而標志形式主義法治向實質主義法治重大轉向的是1959年在印度召開“國際法學家會議”,該會議通過了《德里宣言》。它權威性地將“法治”總結為三項原則:其一,根據“法治”原則,立法機關的職能就在于創設和維護得以使每個人保持“人類尊嚴”的各種條件;其二,法治原則不僅要對制止行政權的濫用提供法律保障,而且要使政府能有效地維護法律秩序,借以保證人們具有充分的社會和經濟生活條件;其三,司法獨立和律師自由是實施法治原則必不可少的條件。
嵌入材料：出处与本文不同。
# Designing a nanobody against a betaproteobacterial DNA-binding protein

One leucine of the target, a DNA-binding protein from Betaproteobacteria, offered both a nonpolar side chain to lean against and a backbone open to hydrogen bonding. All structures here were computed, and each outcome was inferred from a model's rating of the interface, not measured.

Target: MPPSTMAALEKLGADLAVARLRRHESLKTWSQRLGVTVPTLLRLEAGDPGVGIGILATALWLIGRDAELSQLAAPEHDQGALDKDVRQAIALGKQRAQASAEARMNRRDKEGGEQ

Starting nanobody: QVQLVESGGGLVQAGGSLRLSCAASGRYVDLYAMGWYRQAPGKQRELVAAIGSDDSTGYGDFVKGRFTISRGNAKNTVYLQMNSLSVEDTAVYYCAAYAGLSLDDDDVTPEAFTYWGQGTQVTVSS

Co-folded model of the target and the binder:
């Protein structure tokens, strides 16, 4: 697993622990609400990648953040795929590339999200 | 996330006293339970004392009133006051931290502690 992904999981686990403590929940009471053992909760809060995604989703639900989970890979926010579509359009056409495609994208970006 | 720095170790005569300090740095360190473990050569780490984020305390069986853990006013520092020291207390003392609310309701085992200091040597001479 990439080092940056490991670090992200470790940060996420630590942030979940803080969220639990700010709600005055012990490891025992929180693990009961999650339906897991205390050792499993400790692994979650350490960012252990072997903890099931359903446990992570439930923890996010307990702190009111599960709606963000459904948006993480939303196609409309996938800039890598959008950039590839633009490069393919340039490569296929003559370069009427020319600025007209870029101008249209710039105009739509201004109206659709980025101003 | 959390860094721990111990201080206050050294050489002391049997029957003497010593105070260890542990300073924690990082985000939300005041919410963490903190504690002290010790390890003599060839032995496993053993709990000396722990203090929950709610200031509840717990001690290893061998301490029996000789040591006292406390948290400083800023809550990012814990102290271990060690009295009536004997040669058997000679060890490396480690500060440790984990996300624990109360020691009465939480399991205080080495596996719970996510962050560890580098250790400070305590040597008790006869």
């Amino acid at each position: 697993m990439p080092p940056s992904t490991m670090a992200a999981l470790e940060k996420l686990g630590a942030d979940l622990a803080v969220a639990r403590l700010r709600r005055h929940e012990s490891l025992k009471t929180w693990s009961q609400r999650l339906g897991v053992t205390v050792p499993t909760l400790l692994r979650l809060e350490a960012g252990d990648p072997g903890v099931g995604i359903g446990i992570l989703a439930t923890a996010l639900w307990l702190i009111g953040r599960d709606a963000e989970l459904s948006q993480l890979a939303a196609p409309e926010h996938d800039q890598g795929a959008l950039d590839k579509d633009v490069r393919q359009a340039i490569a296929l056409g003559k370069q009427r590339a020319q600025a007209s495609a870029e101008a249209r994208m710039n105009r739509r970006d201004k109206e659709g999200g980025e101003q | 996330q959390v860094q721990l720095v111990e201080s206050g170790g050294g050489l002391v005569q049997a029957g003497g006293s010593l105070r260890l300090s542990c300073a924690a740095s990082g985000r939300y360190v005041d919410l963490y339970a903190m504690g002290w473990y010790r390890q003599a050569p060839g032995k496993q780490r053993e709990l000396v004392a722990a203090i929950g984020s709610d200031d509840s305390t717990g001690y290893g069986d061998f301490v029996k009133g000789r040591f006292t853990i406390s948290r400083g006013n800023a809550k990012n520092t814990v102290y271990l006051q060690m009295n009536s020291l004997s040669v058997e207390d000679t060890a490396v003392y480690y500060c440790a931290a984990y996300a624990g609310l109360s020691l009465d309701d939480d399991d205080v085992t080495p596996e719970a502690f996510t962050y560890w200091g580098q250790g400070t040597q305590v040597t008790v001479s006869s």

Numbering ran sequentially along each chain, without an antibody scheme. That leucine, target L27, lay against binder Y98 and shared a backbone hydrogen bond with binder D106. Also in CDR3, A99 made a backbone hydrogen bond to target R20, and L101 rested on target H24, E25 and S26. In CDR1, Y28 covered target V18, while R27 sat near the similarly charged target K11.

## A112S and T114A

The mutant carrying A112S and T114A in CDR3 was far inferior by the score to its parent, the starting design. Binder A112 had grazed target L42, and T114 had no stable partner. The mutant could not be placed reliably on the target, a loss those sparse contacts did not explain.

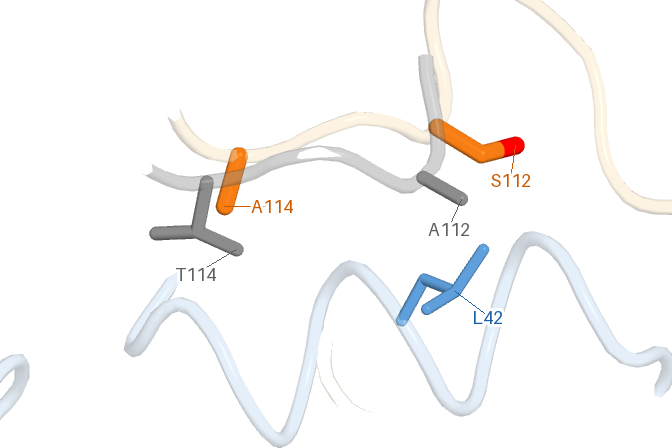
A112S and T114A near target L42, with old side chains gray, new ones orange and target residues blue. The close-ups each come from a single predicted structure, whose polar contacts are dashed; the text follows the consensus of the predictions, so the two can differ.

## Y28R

不管是戴雪的法治思想還是《德里宣言》所闡述的法治原則,均表達了法治對權力的規制以及在各權力之間的分工與制約,即法治的真諦在于用法律約束權力(包括立法權、行政權和司法權等),從而保障人類尊嚴。也正是從政府應受法律規制的角度,哈耶克認為:“法治意味著政府的全部活動應受預先確定并加以宣布的規則的制約——這些規則能夠使人們明確地預見到在特定情況下當局將如何行使強制力,以便根據這種認識規劃個人事務。”英國法學家拉茲也認為:“法治,意味著法律的統治。從廣義上說,法治意味著人民應當服從法律,接受法律的治理。但是在政治理論和法律理論中,法治應作較為狹窄的理解,即它是指政府應受法律的治理,遵從法律。……法治意味著政府的全部行為必須有法律依據,必須受法律授權。”
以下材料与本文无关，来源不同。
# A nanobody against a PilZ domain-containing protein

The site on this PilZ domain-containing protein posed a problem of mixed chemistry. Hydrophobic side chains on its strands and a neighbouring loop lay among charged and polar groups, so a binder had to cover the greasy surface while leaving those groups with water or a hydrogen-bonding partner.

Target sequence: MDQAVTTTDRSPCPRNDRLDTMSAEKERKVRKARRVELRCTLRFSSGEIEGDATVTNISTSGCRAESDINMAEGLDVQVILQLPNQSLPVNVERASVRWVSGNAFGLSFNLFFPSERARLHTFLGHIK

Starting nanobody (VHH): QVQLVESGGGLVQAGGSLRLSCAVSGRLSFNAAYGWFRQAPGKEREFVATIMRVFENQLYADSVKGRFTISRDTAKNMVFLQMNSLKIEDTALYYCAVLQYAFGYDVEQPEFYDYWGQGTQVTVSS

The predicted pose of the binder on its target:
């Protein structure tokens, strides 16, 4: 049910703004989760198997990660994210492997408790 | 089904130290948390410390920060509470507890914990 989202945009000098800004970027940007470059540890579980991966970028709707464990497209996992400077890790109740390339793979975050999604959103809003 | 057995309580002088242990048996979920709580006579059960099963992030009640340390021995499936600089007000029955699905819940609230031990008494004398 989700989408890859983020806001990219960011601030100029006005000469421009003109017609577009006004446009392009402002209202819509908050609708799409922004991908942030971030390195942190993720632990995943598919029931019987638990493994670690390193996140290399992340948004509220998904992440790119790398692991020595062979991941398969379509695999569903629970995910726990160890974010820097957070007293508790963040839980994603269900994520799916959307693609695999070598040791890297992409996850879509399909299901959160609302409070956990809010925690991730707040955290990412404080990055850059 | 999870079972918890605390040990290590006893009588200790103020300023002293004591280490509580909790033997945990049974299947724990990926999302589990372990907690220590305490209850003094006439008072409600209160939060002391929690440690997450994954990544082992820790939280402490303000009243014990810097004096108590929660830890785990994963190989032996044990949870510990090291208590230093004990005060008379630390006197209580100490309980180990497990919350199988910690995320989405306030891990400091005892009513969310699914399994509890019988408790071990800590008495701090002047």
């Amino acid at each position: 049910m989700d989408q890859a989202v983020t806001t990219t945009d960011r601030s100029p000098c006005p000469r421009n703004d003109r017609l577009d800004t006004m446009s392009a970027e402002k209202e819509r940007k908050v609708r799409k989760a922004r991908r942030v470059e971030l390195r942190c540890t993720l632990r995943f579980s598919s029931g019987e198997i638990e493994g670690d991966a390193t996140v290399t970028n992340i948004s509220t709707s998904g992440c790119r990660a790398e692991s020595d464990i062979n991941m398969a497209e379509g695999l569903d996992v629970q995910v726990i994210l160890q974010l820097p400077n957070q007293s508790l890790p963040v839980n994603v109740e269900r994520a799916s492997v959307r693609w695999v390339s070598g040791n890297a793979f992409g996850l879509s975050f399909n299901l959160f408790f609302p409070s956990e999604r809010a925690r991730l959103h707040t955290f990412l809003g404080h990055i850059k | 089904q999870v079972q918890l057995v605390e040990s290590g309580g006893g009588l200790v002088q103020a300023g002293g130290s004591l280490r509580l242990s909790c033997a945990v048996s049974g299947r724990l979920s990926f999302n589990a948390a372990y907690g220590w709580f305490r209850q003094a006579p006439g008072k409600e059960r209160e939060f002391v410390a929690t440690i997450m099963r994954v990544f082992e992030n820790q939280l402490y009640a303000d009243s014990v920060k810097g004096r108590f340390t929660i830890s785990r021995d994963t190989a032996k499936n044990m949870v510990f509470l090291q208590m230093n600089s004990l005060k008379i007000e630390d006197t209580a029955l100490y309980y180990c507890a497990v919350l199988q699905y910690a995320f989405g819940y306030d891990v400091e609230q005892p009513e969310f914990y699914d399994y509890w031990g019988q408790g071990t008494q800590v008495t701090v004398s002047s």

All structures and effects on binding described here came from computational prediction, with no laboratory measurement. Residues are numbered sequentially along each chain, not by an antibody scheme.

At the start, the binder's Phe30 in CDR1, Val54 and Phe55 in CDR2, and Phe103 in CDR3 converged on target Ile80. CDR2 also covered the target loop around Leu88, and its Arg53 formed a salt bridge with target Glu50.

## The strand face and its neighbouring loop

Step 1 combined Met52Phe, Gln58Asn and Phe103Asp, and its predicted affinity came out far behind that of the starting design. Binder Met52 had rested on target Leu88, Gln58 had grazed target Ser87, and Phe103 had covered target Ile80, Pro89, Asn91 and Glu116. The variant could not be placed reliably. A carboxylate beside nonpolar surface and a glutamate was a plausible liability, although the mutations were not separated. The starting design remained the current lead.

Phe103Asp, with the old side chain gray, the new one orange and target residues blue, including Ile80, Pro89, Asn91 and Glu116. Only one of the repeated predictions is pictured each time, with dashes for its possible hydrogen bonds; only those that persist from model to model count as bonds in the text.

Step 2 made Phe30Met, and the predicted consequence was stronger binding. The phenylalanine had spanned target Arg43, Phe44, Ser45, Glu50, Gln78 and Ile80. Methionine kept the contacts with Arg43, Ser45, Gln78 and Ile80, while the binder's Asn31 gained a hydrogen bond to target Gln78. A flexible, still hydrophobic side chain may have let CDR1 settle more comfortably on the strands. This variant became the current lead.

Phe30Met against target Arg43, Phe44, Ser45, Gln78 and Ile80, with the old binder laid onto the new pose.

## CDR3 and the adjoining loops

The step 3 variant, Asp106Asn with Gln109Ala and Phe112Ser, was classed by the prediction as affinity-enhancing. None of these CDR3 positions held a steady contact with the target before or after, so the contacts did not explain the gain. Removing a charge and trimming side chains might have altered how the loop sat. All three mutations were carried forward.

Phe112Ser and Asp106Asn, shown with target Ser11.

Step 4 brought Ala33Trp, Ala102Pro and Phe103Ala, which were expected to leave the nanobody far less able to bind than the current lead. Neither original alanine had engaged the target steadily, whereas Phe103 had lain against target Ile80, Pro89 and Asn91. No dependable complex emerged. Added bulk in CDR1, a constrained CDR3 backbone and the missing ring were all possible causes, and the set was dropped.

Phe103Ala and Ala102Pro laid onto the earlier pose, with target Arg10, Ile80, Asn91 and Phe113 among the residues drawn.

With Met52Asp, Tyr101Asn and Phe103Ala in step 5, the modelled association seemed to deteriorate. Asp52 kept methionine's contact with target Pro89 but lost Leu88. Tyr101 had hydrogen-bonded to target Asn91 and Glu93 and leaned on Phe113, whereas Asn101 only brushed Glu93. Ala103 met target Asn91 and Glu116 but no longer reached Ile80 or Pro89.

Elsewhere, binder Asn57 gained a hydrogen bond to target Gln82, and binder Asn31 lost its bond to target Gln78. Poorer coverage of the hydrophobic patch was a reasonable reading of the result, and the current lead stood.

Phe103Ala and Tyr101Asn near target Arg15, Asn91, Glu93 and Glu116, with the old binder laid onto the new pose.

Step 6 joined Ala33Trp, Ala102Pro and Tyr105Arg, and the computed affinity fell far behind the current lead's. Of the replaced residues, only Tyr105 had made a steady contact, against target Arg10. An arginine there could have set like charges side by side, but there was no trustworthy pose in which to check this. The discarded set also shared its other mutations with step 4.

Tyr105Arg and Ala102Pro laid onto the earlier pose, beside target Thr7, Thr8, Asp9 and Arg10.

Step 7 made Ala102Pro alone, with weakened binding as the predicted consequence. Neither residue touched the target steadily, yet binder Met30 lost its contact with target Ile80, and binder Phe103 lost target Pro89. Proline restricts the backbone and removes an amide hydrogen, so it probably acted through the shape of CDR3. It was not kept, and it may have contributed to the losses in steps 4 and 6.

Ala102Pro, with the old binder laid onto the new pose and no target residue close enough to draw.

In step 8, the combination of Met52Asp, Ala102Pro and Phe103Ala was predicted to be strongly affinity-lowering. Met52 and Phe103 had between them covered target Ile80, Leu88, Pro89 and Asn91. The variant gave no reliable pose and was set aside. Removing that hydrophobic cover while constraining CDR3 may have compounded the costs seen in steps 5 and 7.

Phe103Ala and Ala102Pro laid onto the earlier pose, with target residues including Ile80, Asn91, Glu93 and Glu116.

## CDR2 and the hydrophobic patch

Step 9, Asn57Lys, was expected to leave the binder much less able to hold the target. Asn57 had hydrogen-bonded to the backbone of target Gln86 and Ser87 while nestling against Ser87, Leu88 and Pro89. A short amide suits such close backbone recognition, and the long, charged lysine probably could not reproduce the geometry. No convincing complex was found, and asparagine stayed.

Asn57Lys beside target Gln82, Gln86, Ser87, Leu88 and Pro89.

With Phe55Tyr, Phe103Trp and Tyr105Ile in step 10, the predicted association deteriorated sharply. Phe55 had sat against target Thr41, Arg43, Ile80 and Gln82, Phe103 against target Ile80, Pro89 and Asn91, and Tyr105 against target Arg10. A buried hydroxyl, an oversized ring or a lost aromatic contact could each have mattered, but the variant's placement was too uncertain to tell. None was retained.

由此可見,西方的法治主要立足于法律與權力的關系,重心依然集中在對國家一方的行為規制,即有“法治即依法治權、依法治官”之說,故我國學者對現代西方法治理論和實踐進行研究時指出:“法治是一個表征活動的概念。在此意義上,法治的核心是依法辦事。……在一定意義上,可以說,現代法治的精髓是官吏依法辦事,只有官吏依法辦事,接受法律的約束,才有法治可言。”
西方國家的法治特別關注政府的活動,強調公法之治,而他們的經驗和理論源于西方國家存在發達的市民社會和完善的私法自治并形成作為法治秩序之一的私法之治——它構成西方法治體系隱含或潛在的部分。事實上,“市民社會的法律規則必須借助外部規則來實施,即需要一個國家的政治秩序來實施內部的自由規則體系,也就是說,只有私法的公法之治,或普通法的法治國”。意即只有公法之治與私法之治,才共同構成對法治的完整理解并形成一個完整、統一的法治秩序。西方國家的法治對權力規制的單方強調,實際上隱含了作為法治一部分的私法之治,私法之治已經成為西方國家和社會生活的一種常態,以至于人們認為這是一個不需要特別指出或強調的方面,法治也理所當然地不需要著重渲染私法之治。所以,在邏輯上,西方國家的法治只強調法律對權力的約束和權力制衡,就足以構筑一個國家權力運行相對自足的法律王國。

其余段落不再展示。